Im März 2020 nahm die Forschungsgruppe der Deutschen Forschungsgemeinschaft (DFG) „Sakralraumtransformation – Funktion und Nutzung religiöser Orte in Deutschland“, abgekürzt „Transara“, ihre Arbeit auf. Jetzt legt sie mit dem Band „Kirche im Wandel“ den Ertrag ihrer ersten Jahrestagung vor.
Spätestens mit Beginn des KIM-Prozesses ist im Bistum Aachen das Thema „Umnutzung von Kirchen oder pfarrlich genutzten Gebäuden“ leidenschaftlich diskutiert worden.
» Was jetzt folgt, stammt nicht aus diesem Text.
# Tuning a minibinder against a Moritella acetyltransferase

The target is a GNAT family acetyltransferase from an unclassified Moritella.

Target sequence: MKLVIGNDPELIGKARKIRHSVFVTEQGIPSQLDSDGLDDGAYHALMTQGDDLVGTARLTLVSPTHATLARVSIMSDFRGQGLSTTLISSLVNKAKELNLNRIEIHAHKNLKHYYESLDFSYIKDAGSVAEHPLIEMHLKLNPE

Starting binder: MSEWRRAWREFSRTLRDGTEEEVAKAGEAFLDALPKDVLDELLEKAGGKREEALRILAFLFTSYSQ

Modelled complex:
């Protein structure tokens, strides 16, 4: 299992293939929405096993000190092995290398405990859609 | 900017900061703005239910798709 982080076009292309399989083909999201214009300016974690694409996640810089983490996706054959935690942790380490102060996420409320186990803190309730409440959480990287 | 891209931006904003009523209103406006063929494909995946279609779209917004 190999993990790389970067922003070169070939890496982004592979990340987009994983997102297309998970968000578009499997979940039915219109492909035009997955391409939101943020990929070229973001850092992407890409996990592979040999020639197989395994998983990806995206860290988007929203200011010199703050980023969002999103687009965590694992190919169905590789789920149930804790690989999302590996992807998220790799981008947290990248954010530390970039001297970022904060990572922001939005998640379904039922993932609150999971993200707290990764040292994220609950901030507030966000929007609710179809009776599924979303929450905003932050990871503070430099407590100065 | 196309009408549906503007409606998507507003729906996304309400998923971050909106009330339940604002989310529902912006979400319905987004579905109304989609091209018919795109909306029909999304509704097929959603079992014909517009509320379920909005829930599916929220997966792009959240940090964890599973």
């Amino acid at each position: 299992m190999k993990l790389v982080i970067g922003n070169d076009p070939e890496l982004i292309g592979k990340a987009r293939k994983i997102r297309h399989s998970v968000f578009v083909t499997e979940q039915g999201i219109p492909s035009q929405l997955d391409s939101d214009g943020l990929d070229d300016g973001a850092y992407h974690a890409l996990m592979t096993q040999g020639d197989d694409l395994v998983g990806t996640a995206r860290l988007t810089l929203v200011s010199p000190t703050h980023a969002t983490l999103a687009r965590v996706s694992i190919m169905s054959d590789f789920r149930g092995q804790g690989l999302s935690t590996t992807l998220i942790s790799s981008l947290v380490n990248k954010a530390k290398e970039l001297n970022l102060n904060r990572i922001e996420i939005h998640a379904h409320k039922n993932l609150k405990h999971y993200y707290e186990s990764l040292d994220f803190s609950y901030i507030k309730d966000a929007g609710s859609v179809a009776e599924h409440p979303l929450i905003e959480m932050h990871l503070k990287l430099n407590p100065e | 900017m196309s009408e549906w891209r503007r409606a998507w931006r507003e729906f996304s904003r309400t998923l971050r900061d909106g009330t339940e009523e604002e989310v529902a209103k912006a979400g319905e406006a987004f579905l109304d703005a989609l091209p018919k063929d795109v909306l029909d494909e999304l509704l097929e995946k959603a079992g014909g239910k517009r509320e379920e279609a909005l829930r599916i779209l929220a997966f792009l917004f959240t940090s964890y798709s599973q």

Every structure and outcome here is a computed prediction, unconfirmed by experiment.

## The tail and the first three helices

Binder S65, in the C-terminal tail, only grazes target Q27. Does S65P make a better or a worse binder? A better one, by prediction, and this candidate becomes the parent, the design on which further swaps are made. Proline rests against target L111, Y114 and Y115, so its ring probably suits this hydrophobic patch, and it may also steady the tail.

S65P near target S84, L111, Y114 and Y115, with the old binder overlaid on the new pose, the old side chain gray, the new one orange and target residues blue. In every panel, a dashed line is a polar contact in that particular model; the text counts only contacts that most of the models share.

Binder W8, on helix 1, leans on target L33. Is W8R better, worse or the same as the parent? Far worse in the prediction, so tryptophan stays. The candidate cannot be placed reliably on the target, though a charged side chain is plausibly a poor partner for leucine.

Nicht wegzuleugnen ist die Tatsache, dass die Institution Kirche zunehmend an Bedeutung verliert – sowohl bei der Kirche Nahestehenden als auch allgemein in der Gesellschaft. Die christlichen Gemeinden geraten immer stärker in eine Minderheiten-situation – ein Prozess, der durch interne Probleme vor allem in der römisch-katholischen Kirche beschleunigt wird und auch im katholischen Rheinland deutlich zu spüren ist.
Die sinkenden Kirchenmitgliederzahlen erhöhen natürlich den Druck auf die einzelnen Gemeinden, ihren mittlerweile meist viel zu großen Immobilienbestand kritisch unter die Lupe zu nehmen. Sowohl Katholiken wie Protestanten müssen sich die Frage stellen, ob Kirchengebäude verkauft werden, ungenutzt bleiben oder einer neuen, respektive erweiterten Nutzung zugeführt werden sollen.
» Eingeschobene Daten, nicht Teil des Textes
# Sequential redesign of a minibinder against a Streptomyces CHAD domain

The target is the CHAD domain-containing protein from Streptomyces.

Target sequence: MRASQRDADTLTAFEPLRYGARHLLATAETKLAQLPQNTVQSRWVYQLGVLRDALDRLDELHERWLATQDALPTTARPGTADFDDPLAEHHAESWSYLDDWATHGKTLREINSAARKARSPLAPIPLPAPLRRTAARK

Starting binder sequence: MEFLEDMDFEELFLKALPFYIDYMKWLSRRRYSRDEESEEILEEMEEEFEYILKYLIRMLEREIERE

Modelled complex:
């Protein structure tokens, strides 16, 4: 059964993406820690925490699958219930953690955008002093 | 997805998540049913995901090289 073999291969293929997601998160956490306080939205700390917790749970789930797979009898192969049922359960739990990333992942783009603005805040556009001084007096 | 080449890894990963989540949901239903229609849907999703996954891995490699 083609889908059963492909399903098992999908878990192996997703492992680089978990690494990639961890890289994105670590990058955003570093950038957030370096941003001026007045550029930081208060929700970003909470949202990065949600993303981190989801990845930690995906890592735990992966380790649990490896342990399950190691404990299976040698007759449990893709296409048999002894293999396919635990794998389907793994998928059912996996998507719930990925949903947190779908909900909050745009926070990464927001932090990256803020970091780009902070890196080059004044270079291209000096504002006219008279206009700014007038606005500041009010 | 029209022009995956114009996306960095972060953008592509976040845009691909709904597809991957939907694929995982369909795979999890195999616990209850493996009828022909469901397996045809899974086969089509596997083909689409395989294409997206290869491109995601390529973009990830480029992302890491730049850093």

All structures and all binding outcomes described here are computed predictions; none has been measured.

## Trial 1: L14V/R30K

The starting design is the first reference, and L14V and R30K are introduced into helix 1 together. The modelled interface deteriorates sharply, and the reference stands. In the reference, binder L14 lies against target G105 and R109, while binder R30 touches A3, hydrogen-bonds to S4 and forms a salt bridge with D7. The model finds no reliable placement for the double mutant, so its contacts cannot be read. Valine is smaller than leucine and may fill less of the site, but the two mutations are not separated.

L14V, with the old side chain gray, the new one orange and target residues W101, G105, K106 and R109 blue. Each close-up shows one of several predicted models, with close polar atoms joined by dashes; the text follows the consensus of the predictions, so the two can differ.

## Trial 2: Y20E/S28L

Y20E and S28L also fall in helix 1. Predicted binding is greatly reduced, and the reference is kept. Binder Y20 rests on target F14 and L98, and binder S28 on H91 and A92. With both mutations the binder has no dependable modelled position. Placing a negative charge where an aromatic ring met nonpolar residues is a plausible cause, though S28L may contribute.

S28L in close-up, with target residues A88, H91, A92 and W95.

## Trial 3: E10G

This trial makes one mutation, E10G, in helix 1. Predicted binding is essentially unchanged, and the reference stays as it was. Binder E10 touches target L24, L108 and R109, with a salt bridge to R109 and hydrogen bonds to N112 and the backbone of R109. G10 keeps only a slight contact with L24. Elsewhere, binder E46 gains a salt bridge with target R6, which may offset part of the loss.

Mit genau diesen Fragen setzt sich die Forschungsgruppe „Sakralraumtransformationen“ auseinander. Der erste Band der Reihe gleichen Namens ist unter dem Titel „Kirche im Wandel“ erschienen.
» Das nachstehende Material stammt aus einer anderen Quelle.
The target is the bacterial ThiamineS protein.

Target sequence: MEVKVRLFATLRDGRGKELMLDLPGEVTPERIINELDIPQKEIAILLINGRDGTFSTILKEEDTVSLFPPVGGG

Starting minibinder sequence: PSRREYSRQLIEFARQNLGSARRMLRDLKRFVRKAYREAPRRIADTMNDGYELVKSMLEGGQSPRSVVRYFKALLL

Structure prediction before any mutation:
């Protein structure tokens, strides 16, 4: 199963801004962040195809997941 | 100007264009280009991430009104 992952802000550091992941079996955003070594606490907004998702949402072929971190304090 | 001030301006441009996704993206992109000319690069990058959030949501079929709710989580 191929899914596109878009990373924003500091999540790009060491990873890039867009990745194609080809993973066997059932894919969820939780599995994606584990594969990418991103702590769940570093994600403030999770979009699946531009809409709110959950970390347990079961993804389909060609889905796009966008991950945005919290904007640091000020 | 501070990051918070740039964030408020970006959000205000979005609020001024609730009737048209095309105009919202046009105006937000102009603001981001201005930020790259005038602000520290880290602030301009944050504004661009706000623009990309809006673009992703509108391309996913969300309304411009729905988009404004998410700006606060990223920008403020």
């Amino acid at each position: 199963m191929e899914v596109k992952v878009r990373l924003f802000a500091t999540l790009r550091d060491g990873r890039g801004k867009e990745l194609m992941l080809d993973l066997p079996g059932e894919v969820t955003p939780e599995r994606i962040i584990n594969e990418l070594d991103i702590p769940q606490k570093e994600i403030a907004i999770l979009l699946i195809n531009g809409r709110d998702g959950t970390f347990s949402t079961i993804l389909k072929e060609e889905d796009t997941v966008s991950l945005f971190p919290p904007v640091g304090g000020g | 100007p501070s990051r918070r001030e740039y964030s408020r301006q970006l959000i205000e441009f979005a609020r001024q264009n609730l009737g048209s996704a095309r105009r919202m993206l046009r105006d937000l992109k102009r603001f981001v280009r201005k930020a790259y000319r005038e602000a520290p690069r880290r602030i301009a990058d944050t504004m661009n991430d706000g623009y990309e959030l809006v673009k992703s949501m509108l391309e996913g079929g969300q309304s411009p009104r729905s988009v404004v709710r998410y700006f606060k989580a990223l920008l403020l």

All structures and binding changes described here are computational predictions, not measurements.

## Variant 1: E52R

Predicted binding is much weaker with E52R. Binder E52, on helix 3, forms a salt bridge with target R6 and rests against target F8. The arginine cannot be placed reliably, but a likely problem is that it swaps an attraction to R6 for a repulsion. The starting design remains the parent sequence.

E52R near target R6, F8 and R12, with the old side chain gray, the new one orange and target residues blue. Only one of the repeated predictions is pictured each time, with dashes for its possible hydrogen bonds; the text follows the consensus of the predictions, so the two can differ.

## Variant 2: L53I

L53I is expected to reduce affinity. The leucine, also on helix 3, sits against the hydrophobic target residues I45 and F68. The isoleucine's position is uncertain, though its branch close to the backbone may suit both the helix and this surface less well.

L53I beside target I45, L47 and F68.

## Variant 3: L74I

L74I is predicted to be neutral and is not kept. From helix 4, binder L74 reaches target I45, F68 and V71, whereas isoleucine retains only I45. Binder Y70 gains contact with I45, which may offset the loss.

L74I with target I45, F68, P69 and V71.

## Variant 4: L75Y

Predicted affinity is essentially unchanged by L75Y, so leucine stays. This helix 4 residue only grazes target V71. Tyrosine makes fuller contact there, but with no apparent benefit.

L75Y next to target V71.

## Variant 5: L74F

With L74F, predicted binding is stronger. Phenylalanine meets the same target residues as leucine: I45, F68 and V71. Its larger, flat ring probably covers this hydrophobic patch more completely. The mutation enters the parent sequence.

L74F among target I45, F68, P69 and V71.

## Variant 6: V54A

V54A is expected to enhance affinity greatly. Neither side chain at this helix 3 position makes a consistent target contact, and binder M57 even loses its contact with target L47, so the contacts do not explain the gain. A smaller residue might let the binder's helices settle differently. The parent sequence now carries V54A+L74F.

Herausgeber ist Professor em. Albert Gerhards von der Rheinischen Friedrich-
Wilhelms-Universität Bonn (Bild), der das Gesamtprojekt gemeinsam mit Kerstin
Menzel von der Universität Leipzig koordiniert und auch Sprecher der Forschungsgruppe ist. Die beiden Untersuchungsräume Aachen und Leipzig ermöglichen einen Vergleich zwischen Regionen mit unterschiedlichen konfessionellen Prägungen.
Darüber hinaus waren und sind sowohl der Raum Leipzig als auch der Raum Aachen durch den Braunkohletagebau gekennzeichnet, der sehr öffentlichkeitswirksame Sakralraumtransformationen in Gang setzt. Im Leipziger Raum etwa wurde eine komplette Kirche versetzt, während im Raum Aachen der Abriss des „Immerather Doms“ mediale Wellen schlug und sich trotz aller Proteste nicht verhindern ließ.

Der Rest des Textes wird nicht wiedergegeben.